Haiti is a pretty miserable place, but for God. I have already told you a good bit of what we saw while we were there but there is more to that story. Haiti is also a desert. It is hot, filled with cacti, and has a seemingly unending crust of rocky ground. According to local legend (how much of this is based on absolute fact is still being researched) Haiti was not always this way. A long time ago when the Haitian people, a colony of slaves from West Africa, declared their independence from France, the French obliged with only one stipulation: cut down all of the islands trees and send them to Europe so that palaces, buildings, and ships could be built. The Haitians agreed and the first and only slave colony to gain their independence was formed and Haiti was founded. Obviously, cutting down an entire ecosystem has consequences and deforestation occurred, leaving the Haitian soil rocky and (mostly) without farmable land. This story seems to have basis in fact, as there really are no trees over a couple years old in Haiti and by the fact that right across the border in the Dominican Republic, sits a lush, green land filled with rain forests. The Haitian's were dealt a tough hand before the massive earthquake that rocked the island in 2010, making an already bad situation much worse. Through all of the destruction and desolation that is Haiti, however, was the complete and overwhelming presence of God.

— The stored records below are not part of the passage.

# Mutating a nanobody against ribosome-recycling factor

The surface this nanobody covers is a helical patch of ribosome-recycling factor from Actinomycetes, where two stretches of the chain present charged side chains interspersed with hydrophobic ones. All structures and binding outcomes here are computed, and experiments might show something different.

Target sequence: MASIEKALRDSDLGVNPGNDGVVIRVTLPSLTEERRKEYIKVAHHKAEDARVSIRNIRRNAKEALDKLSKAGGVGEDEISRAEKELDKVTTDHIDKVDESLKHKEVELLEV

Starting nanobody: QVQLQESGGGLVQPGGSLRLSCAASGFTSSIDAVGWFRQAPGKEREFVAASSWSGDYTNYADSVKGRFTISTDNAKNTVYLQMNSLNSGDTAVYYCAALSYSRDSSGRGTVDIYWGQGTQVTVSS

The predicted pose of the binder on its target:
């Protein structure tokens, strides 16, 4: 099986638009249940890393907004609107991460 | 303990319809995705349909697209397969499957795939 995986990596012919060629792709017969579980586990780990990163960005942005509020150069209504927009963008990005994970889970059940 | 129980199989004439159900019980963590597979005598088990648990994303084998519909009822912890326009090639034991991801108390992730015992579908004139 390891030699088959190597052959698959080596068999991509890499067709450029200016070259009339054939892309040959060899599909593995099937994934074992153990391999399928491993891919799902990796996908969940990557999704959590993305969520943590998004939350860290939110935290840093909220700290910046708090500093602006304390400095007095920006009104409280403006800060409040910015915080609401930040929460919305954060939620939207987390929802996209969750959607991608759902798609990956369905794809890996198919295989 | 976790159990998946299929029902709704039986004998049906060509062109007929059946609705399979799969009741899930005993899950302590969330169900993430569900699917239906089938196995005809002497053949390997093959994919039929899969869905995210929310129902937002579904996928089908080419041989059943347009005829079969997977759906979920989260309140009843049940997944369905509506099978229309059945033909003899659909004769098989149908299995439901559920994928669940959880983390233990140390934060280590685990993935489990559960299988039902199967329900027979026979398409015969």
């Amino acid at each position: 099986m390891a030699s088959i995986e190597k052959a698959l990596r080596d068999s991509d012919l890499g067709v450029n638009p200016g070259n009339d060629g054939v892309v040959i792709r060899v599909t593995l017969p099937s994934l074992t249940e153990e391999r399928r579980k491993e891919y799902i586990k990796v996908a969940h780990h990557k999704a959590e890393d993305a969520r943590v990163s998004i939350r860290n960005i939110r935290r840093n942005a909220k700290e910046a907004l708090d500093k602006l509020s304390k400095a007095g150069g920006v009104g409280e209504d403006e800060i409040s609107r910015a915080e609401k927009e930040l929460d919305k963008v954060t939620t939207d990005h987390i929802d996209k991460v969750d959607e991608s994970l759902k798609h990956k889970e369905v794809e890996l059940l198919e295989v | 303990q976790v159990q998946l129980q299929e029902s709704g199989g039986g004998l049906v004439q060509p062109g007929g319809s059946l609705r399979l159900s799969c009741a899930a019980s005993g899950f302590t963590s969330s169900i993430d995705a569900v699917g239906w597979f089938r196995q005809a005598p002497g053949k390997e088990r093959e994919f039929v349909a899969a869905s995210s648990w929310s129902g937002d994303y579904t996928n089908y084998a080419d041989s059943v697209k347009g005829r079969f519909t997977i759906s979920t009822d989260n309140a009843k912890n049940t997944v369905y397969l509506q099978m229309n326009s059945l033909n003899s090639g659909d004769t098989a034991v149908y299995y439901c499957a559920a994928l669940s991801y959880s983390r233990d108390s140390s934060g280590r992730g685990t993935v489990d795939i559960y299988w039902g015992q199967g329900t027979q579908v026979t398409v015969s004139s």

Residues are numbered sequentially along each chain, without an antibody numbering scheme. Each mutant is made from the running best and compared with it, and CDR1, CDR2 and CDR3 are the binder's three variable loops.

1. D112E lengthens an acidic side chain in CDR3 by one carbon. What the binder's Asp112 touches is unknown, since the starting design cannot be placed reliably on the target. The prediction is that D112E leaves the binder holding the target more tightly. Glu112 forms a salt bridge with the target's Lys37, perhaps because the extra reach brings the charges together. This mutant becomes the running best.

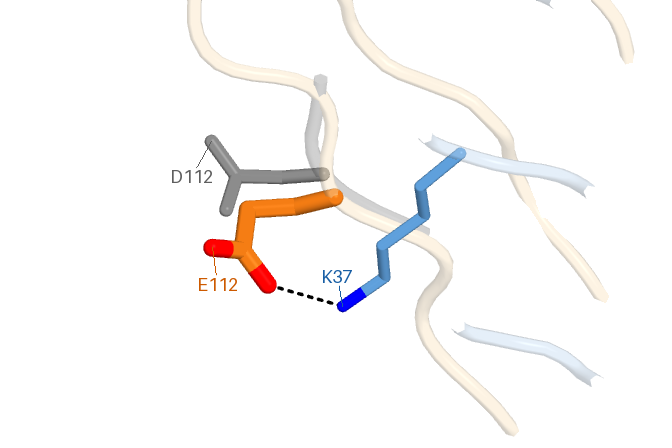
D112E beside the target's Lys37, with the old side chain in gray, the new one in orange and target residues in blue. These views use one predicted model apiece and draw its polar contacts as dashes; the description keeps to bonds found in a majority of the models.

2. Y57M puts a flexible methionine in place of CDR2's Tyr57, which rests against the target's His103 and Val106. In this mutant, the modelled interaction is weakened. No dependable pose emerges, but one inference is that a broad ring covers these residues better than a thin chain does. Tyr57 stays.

He was there in the landscapes:





























He was there in the smiles and spirits of orphans:

He was there when 1,200+ received medical care.
He was there when 700+ starving families received food.
He was there every morning and every night when we had the opportunity to play with the children.
He was there when we were not at our best.
He was there when we did not know what to say.

This trip would not have been humanly possibly, but God. God was there and God was moving and God was changing and God was calling. God willing, our nation and our generation will continue to wake up to the cause of the widowed and orphaned, to the starving and lost. We have all been called, we have all been commissioned (Matthew 28:18-20, Mark 16:15). So often we forget there are enormous struggles in the world- that orphans go unclothed and that the poor starve to death. It is so easy to forget all of these truths behind the safe borders of our country (which we have been unbelievably blessed with) and long lists of "to-do's" that preoccupy us with the meaningless. I am as guilty as the all the rest, of course. And I am sure that in the very near future, I too will forget and slip for a time into the comforts of the world. All of this would worry me if not for two simple words... but god. But God will awaken me. Just as he always has. Just as he will awaken my generation or a generation to come to bring his truth and goodness to all nations, to all people, and to all tongues. Until then... we sojourn. We sojourn on this planet and do so solely to spread his glory, until we end our journey on Earth and find our permanent residence on high.

Haiti is by no means a vacation spot. Most of the country lacks clean drinking water, electricity, paved roads and so on. But I find myself, sitting in the most comfortable country in the world, and would do anything to go back to Haiti. And I will...Soon.